In circumstances where balancing regions cannot be consolidated under a single authority — say, in areas spanning multiple vertically integrated monopoly utilities — there are still ways to achieve the same effects, by setting up structured exchanges of grid services between and among separate balancing authorities.
The benefits of consolidating balancing regions, says Hogan, include "better use of existing transmission infrastructure, less supply variability, less demand volatility, real-time access to more operating and contingency reserves, less need for backup generation capacity, more use of renewables, and more liquidity and less price volatility in the market due to more competition."
Grids are nowhere near physical limitations on VRE
Pondering the ultimate limitations of VRE is an interesting theoretical exercise, but the fact is, very few grids are anywhere near those limitations; for the most part, today's limitations are practical and solvable. There are simple, ready-to-hand changes in grid rules and markets that can unlock additional wind and solar power, if regulators and grid operators seize the opportunities.

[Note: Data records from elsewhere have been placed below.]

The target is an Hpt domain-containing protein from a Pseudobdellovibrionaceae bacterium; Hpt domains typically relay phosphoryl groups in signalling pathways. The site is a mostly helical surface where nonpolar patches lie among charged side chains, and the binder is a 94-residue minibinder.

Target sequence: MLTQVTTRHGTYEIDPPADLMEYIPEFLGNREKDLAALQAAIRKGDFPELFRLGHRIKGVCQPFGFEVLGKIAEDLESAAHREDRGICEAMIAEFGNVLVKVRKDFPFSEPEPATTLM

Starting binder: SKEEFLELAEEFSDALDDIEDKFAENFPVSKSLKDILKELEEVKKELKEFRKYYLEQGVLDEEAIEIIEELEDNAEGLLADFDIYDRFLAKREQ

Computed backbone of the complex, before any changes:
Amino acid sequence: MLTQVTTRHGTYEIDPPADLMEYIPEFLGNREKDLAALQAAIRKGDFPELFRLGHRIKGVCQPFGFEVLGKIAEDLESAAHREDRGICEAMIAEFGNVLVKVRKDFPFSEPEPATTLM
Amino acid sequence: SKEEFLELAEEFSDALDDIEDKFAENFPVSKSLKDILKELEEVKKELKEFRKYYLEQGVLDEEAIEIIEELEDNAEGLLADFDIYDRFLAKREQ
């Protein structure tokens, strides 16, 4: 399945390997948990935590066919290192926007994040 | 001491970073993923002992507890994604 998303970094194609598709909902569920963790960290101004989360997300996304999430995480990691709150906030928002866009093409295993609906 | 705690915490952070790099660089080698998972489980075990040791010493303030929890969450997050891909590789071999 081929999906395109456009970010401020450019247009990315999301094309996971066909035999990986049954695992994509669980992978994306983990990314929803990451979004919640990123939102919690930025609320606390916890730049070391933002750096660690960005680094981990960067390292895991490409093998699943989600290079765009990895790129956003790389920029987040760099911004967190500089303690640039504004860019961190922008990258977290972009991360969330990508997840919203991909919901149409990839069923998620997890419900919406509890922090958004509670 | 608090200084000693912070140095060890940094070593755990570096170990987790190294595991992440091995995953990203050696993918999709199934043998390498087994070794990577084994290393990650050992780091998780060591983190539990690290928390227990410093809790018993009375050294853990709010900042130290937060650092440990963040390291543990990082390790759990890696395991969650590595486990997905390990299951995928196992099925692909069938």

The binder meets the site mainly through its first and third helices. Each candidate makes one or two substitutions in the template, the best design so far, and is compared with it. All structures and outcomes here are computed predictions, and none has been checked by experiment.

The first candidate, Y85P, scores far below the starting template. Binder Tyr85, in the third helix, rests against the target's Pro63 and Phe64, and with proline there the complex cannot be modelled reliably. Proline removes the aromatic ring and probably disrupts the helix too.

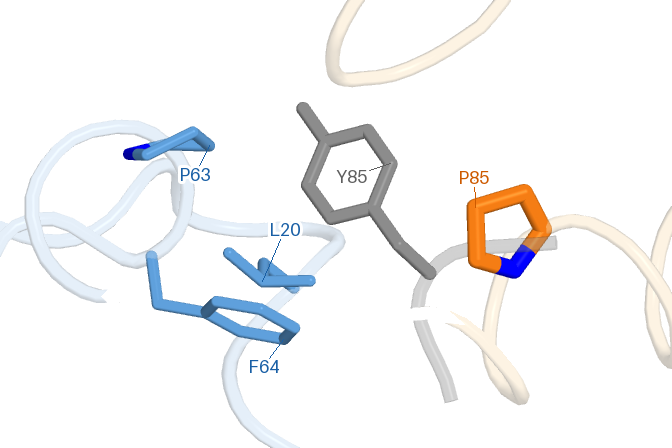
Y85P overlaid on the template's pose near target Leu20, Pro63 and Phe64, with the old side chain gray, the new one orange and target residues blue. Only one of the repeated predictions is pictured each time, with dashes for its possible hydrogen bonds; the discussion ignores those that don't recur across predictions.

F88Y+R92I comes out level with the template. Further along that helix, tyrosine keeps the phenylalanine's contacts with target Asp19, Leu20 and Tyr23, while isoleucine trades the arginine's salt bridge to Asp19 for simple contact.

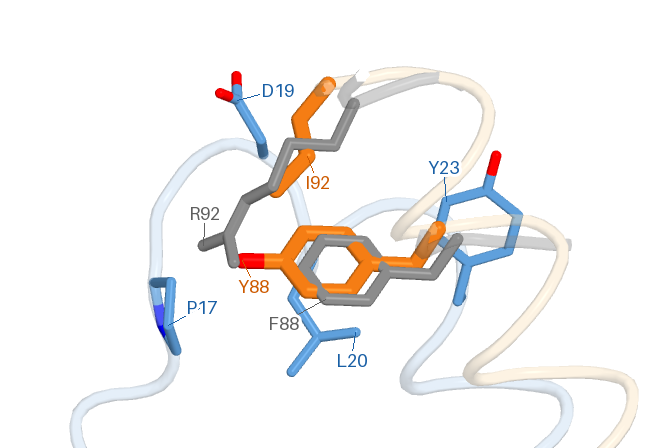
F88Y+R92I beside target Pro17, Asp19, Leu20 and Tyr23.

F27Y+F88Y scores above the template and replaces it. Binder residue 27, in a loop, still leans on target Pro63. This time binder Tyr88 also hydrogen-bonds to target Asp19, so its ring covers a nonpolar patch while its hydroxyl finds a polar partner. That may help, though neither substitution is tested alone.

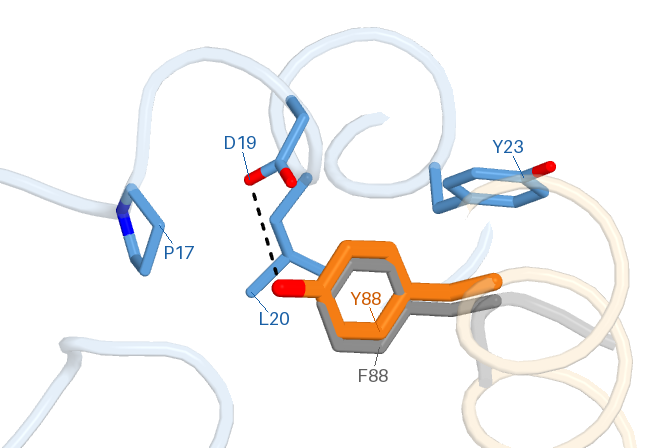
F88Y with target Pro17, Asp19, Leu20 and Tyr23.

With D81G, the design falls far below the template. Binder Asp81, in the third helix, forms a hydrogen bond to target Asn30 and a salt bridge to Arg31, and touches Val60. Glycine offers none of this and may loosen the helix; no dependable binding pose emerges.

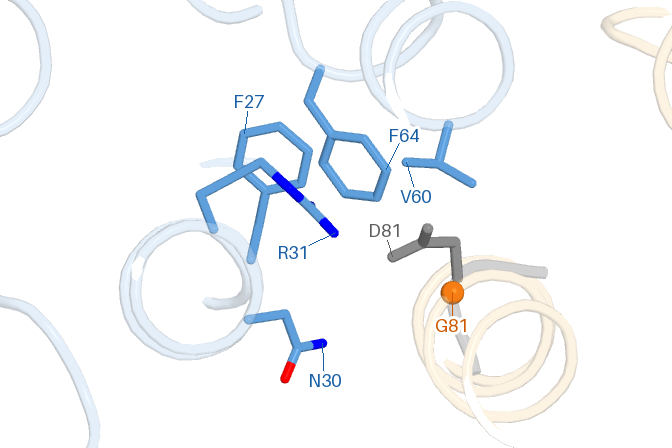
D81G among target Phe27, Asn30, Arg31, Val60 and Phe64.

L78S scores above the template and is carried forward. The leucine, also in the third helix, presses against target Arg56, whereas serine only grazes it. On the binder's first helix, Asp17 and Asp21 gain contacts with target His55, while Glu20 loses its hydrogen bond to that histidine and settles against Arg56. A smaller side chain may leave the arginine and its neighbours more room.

Grid flexibility not only enables greater VRE, it also lowers costs by preventing overinvestment in fixed, inflexible resources, saving customers money in the long run. A smarter, nimbler, more responsive grid would be necessary even if wind and solar were not needed for social and environmental reasons. Given the imperatives of climate change, however, there's no longer any time to waste.
The big debate in wholesale energy markets these days is between energy-only and energy-plus-capacity markets. Energy-only markets only pay for energy. When flexibility or reserves drop to low levels and threaten reliability, the price of energy spikes to reflect it. Those price spikes signal to the market the need for investment in flexible resources.
Theoretically, a pure market scenario like that is the most efficient. In practice, however, the scarcity price signals sent by energy-only markets tend to be softened by regulators (who are naturally leery of price spikes) through energy price caps or other buffers. This can lead energy-only markets to underinvest in flexible capacity.
For this reason, many energy markets have added capacity markets, which pay power plants simply to be available. Unfortunately, many capacity markets are flawed as well, paying only for fossil fuel supply capacity without considering a) the flexibility of that capacity, or b) the potential for demand response in capacity markets.
That debate won't be settled here. Either way, regulators need to make sure that the value of flexibility is transparent, clearly signaled by markets.